The similar condition of invisibility and abandonment at sea now experienced by quarantined seafarers is only an intensification of the vulnerability constantly present in seafarers’ ordinary working conditions. Even at the best of times—that is, working on ships registered in countries which observe health and safety rules, and labour and environmental regulations—seafarers are constantly exposed to physical injuries and mental pressures. Cargo ships almost never have doctors onboard, not to mention ventilators or other sophisticated medical equipment. Living spaces are cramped and crew members share cabins with one another. If a seafarer is injured or becomes seriously ill, they almost always have to wait until arrival at a port that will allow disembarkation to be hospitalised or repatriated. Modern cargo ports are often far from city centres and turnaround times for ship loading and unloading is now so swift that seafarers rarely experience adequate shore leave. Ordinary crew members often spend nine months at sea and a month off, while officers have shorter—but still months-long—contracts. Everyday seafaring is hard work, contoured by exhausting schedules, loneliness while confined in close quarters, melancholy and anxiety. A survey commissioned by the International Transport-Workers’ Federation and conducted by Yale University has shown that more seafarers suffered from depression and have contemplated suicide than the general population or any other occupation.

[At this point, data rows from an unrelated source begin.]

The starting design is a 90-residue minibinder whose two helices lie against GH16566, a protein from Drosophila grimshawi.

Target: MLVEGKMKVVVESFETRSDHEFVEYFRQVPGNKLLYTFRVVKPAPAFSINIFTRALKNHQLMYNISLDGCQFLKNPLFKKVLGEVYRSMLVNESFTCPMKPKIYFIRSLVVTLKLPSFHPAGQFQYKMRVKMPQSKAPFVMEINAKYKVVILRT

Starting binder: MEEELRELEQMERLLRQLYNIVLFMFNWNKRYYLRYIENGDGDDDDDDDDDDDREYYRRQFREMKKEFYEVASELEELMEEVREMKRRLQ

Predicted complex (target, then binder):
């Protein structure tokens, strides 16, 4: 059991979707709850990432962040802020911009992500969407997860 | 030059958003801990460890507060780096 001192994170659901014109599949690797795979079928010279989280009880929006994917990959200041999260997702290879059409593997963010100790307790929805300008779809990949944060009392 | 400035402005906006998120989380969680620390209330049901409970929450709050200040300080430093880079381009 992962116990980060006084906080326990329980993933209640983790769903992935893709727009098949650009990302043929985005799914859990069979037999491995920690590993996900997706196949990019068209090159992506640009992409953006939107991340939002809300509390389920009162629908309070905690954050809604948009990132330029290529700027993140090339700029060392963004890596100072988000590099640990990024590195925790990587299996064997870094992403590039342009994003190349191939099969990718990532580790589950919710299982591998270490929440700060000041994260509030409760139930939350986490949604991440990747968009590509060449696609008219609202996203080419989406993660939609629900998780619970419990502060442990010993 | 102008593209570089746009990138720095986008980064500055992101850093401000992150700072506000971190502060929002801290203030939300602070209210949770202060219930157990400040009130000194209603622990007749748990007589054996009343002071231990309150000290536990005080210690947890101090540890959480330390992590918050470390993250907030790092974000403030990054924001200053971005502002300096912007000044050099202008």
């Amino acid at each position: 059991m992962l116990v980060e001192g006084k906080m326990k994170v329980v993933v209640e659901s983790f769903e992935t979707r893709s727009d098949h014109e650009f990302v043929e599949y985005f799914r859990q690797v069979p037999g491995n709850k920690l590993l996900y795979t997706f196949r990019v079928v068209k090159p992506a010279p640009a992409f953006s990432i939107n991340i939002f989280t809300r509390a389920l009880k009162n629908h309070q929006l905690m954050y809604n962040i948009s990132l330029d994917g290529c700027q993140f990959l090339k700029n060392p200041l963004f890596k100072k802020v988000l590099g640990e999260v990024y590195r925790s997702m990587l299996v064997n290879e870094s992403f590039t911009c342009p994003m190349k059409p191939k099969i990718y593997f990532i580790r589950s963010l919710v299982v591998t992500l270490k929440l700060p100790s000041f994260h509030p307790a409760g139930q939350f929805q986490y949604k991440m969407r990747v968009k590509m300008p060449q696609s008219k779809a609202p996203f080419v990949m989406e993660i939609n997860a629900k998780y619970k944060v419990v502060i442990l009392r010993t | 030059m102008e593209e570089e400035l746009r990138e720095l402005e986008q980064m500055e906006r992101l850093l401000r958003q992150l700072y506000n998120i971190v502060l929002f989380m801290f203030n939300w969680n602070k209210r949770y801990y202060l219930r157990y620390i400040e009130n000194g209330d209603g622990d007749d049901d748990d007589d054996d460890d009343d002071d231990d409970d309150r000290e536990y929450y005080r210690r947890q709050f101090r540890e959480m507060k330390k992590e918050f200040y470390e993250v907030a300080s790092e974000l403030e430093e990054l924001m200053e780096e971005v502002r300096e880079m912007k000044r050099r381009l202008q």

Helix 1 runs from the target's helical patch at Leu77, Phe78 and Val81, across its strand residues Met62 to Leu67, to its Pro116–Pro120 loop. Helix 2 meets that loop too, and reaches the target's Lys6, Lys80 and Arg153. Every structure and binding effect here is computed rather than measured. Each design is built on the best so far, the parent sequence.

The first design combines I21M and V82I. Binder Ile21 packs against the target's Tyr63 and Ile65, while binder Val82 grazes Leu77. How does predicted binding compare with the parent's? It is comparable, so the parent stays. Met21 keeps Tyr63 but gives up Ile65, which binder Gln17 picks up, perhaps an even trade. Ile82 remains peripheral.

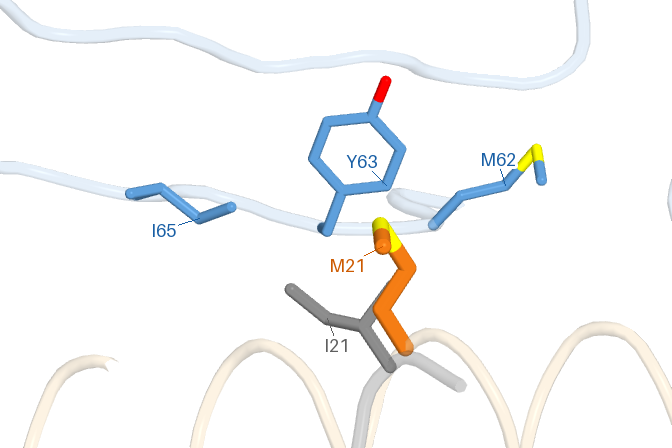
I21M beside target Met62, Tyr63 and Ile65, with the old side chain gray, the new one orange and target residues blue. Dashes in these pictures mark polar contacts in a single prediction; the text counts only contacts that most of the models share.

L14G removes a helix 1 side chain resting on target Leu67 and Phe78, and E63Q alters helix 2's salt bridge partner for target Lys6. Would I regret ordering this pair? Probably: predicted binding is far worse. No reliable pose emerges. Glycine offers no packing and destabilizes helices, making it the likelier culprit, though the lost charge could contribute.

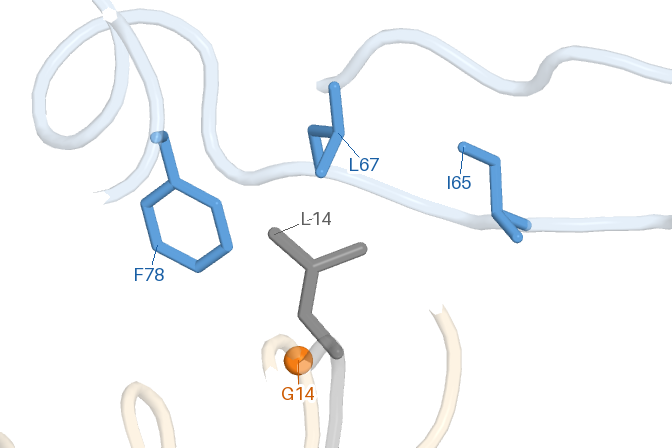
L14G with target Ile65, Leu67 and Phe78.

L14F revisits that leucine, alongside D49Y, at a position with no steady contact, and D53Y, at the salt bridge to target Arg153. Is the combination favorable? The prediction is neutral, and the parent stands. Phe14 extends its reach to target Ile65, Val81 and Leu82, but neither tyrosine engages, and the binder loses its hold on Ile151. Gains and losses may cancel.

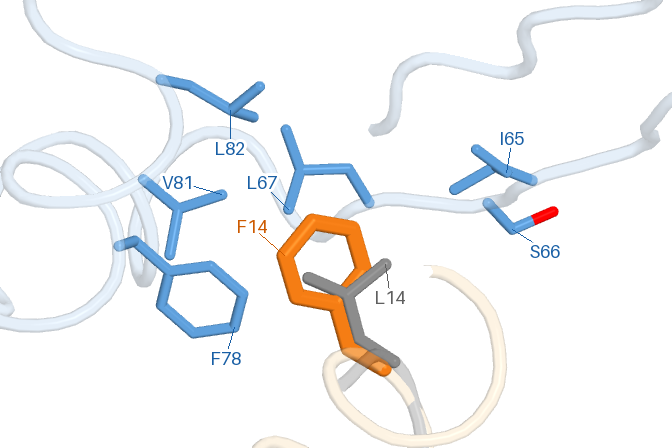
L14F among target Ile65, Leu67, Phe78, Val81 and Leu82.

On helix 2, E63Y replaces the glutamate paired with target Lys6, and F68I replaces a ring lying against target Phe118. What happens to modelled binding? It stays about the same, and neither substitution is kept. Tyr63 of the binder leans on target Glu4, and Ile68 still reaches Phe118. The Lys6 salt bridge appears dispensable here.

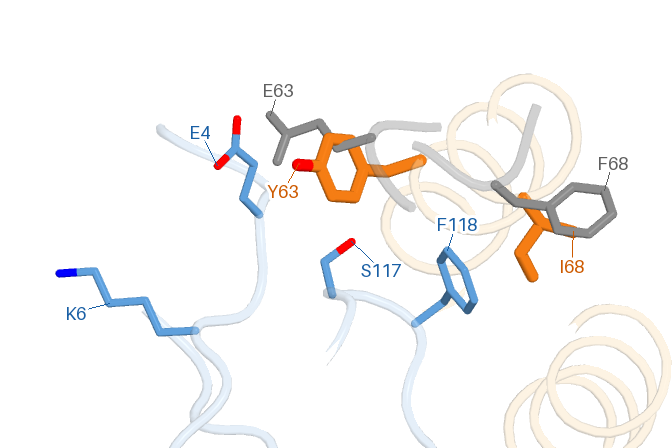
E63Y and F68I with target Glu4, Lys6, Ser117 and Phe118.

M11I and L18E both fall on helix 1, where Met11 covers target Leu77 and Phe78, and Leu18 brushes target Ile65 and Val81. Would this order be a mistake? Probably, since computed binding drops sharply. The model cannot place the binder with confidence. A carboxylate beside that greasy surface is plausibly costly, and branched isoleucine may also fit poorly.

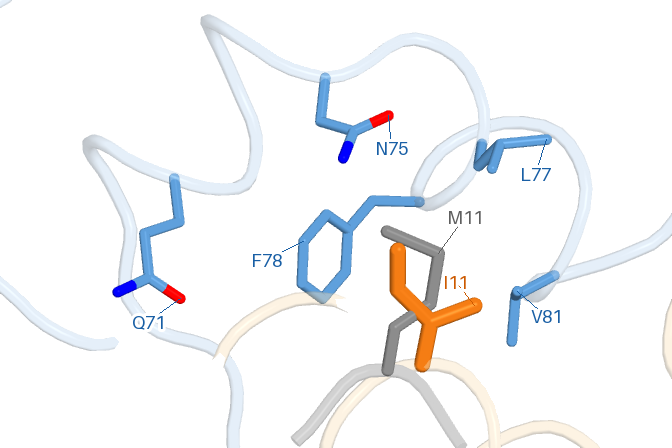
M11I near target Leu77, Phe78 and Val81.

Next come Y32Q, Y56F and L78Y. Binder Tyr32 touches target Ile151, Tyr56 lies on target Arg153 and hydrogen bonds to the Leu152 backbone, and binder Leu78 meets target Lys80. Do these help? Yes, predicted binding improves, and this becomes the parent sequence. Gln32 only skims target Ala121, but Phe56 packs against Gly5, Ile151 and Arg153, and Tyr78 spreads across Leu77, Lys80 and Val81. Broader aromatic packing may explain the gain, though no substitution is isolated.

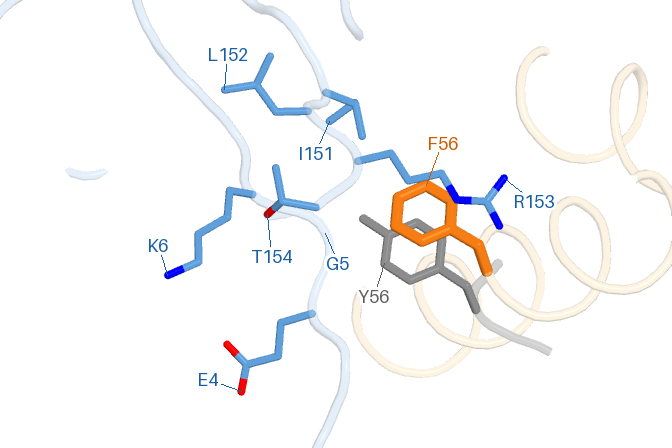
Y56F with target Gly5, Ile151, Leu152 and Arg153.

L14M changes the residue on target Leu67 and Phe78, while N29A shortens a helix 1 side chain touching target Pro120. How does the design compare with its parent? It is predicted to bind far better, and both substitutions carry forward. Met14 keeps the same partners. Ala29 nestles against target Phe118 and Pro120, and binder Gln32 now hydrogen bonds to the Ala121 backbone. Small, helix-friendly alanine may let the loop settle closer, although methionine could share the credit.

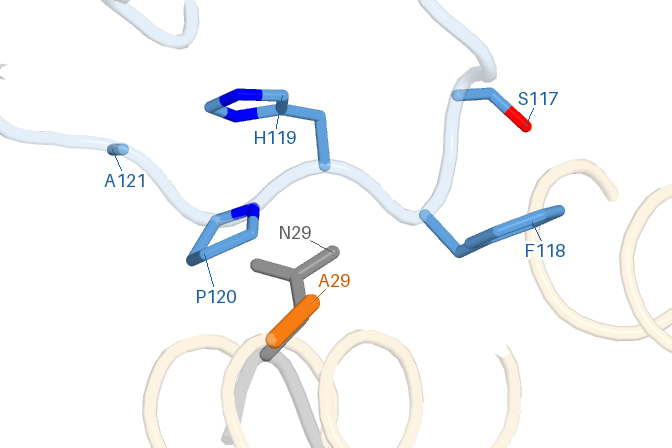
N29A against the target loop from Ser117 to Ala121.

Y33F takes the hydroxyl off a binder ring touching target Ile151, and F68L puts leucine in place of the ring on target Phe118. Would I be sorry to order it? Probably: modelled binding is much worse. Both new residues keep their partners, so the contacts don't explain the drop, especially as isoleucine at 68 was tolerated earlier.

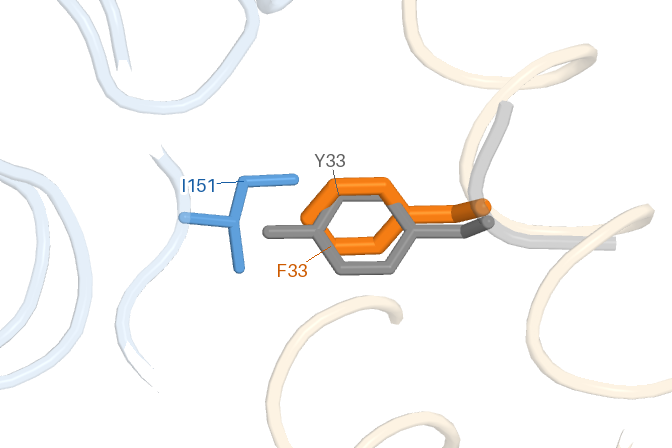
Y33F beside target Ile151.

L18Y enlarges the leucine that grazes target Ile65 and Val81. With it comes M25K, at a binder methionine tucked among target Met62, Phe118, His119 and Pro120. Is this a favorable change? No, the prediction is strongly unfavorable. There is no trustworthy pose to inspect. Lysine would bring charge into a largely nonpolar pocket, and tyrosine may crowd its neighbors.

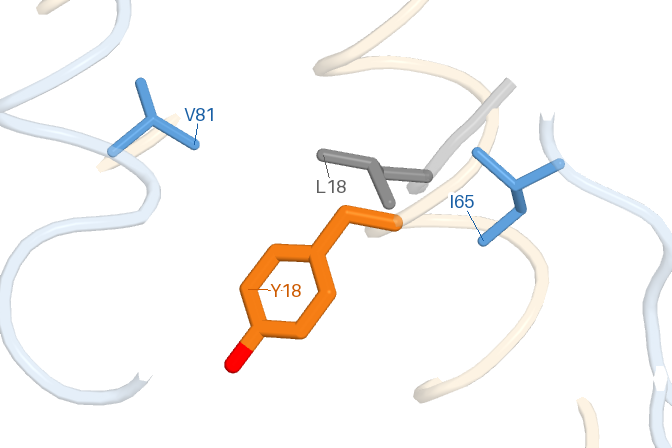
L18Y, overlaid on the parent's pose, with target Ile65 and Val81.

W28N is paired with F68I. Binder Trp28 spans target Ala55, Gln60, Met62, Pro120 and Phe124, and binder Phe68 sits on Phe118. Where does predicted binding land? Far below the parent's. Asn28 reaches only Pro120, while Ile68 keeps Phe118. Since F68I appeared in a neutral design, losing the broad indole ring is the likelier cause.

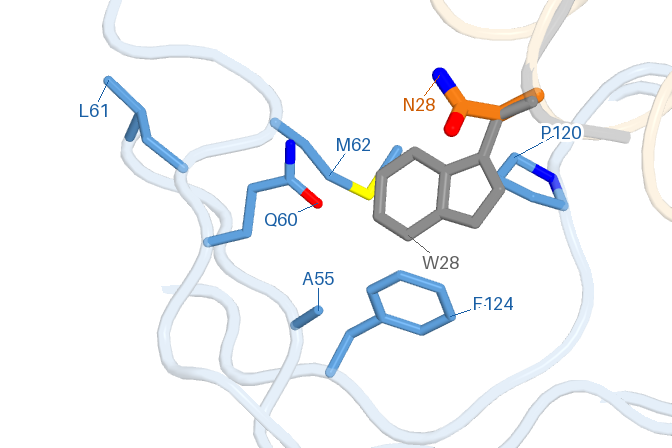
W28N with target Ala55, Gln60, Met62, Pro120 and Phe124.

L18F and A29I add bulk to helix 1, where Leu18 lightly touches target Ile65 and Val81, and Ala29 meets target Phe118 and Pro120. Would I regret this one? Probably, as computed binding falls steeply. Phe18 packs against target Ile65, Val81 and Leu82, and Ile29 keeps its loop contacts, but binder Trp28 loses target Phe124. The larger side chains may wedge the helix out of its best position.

In a pandemic, with cities and borders closed, shore leave and crew changes not permitted by transit ports, welfare visits to ships disallowed, and no clear or consistent end in sight for such restrictions, the world’s 1.6 million seafarers have been feeling anxious—about their own fate, about their families’ health, about their income now and availability of work in the near future. Predictions about when or how global trade may recover are at best wildly speculative. At this moment, the only thing we know for certain is that the very scale and scope of mobility that has so dramatically defined this age of trade is also the factor that undergirds the abandonment and isolation of seafarers aboard ships. In what ways this moment will redefine the parameters of work, encourage yet more fantasies of automation or economies of scale, or ignite new waves of political mobilisation among seafarers remains to be seen.